Traga saliva cuando me mira los pechos desnudos. La brisa agita las campanas de viento que cuelgan de una esquina de mi cabaña, un suave tintineo de cascabeles mientras Oscar cambia ligeramente de postura y me presiona contra el puf para atrapar uno de mis pezones en el calor de su boca. Madre mía. Una lujuria torturadora, cada vez más intensa, se despliega como un pulpo en el interior de mi cuerpo, sus tentáculos me lamen las extremidades a toda prisa, me pesan en el abdomen, se desbocan en mi pecho cuando introduzco las manos en el espesor de su pelo y lo atraigo hacia mí. Nunca pensé que pudiera experimentar algo así con alguien que no fuera Jack, pero, por alguna razón, estar aquí con Oscar me ha liberado.
Baja la mano hacia el botón de mis pantalones y levanta la cabeza para mirarme antes de seguir adelante. Me alivia que sea ese tipo de hombre; aunque tiene la respiración agitada y su mirada me suplica que no le pida que pare, sé que lo haría, y eso es suficiente.
—¿Tienes un condón? —susurro mientras le acaricio el pelo y rezo para que conteste que sí.
Se tumba sobre mí, su pecho sobre el mío, y me da un beso tan pausado y exquisito que lo abrazo por los hombros y lo aprieto contra mí.
—Creo que sí —jadea, y emite una risa temblorosa—. Solo espero que no esté caducado.
Se lleva la mano al bolsillo trasero y vuelve a besarme. Deja su billetera en el suelo, al lado del puf, y acto seguido la abre y saca un envoltorio de aluminio que revisa antes de ponérmelo en la palma de la mano para que lo guarde.
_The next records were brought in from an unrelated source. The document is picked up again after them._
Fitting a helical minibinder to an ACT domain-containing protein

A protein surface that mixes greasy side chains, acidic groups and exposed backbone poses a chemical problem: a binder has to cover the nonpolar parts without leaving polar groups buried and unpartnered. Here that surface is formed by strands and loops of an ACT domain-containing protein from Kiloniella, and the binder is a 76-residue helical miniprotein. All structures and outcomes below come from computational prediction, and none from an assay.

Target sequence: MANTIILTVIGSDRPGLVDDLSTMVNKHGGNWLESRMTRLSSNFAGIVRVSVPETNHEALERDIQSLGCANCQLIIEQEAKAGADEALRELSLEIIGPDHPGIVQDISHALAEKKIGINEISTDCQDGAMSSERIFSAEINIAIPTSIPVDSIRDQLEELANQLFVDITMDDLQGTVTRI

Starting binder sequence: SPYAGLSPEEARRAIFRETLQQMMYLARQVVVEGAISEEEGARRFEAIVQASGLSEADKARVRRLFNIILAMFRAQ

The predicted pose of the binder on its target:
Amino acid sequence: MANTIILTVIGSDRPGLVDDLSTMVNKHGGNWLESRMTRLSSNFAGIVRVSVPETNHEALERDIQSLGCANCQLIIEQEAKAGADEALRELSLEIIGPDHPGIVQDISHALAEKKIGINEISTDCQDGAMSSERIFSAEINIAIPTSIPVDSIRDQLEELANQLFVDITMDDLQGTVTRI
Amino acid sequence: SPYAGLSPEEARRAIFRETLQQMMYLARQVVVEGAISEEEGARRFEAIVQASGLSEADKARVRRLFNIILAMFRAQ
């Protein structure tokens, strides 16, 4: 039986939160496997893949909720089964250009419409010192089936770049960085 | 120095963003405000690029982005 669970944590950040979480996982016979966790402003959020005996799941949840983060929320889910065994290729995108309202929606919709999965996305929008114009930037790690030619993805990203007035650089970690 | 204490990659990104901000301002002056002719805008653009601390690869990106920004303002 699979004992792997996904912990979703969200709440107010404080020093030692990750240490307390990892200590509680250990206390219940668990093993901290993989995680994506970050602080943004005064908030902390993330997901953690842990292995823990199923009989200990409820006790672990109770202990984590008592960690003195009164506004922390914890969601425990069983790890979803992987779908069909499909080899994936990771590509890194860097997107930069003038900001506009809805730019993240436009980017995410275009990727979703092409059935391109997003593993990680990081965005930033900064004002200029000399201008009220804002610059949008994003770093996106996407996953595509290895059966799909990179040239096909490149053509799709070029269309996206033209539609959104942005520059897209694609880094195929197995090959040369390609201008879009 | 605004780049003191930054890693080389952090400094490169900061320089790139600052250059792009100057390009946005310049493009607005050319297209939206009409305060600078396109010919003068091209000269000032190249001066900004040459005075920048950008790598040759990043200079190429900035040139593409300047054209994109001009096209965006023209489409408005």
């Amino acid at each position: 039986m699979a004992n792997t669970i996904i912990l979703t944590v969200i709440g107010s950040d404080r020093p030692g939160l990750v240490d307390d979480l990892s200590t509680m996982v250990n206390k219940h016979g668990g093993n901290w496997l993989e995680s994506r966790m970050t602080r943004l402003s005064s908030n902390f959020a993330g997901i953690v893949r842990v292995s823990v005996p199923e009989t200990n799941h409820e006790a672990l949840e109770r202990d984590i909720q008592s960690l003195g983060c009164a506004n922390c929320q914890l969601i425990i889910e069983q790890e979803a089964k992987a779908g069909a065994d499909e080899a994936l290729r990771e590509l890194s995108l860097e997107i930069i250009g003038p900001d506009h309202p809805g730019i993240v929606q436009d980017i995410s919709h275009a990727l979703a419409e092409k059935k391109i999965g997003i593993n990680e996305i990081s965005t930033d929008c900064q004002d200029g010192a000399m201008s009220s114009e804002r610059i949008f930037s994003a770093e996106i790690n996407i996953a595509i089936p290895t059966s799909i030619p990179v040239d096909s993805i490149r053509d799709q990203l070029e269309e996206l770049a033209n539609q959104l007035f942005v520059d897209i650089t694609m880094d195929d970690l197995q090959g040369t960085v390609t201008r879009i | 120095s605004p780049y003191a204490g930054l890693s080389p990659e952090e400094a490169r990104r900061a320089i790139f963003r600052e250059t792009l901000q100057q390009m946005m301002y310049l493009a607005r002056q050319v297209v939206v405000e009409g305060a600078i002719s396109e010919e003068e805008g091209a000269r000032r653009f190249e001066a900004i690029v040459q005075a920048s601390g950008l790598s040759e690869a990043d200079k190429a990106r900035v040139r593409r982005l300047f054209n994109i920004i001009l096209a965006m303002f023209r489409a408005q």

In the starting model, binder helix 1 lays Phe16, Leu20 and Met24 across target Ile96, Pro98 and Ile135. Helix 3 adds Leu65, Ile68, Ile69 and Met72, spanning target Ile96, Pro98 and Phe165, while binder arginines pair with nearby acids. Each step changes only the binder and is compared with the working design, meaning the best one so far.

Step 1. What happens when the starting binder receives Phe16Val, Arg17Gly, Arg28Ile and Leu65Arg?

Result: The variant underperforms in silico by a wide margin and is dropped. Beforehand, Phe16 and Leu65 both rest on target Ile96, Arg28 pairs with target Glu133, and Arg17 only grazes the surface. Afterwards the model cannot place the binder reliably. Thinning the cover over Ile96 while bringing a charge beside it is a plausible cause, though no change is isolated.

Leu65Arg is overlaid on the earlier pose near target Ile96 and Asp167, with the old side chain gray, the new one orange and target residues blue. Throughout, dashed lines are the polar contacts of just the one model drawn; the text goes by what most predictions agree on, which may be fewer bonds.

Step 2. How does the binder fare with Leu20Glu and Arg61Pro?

Se incorpora hasta quedar sentado y esta vez no pierde el tiempo intentando desabrocharme los vaqueros. Con dedos seguros y firmes, me los baja por las caderas hasta que la única prenda que me queda puesta es la braguita amarilla del biquini.
Me separa los muslos y se arrodilla entre ellos; después me separa los brazos y me sujeta suavemente para que no me mueva.
—¿Sabes lo que eres?
Lo miro con fijeza, sin tener claro lo que va a decir.
—Una estrella de mar la hostia de sexy.
Cierro los ojos y me echo a reír, y al instante jadeo porque ha hundido la cara entre mis piernas y siento la calidez de su boca moviéndose sobre la tela sedosa de mi biquini.
Ni un solo átomo de mi ser quiere que se detenga cuando se quita la ropa que le queda. Durante un segundo mantenemos una conversación silenciosa solo con la mirada. Le digo que sé que está huyendo de la responsabilidad y el estrés de la vida urbana que lo espera en Londres, y él me dice que puede taparme las grietas del corazón y conseguir que vuelva a sentirme mejor. Nos hacemos promesas mutuas a pesar de que habíamos pactado no hacérnoslas, y a continuación Oscar se coloca encima de mí y me olvido de todo salvo el ahora.
Más tarde, me despierto y lo encuentro sentado en los escalones de mi cabaña, contemplando el inicio de otro amanecer rosado y púrpura.
Me siento a su lado con una colcha con estampado de elefantes echada sobre los hombros, y me mira de reojo.
—Cásate conmigo, Estrella de Mar.
Me río en voz baja y me levanto para preparar café.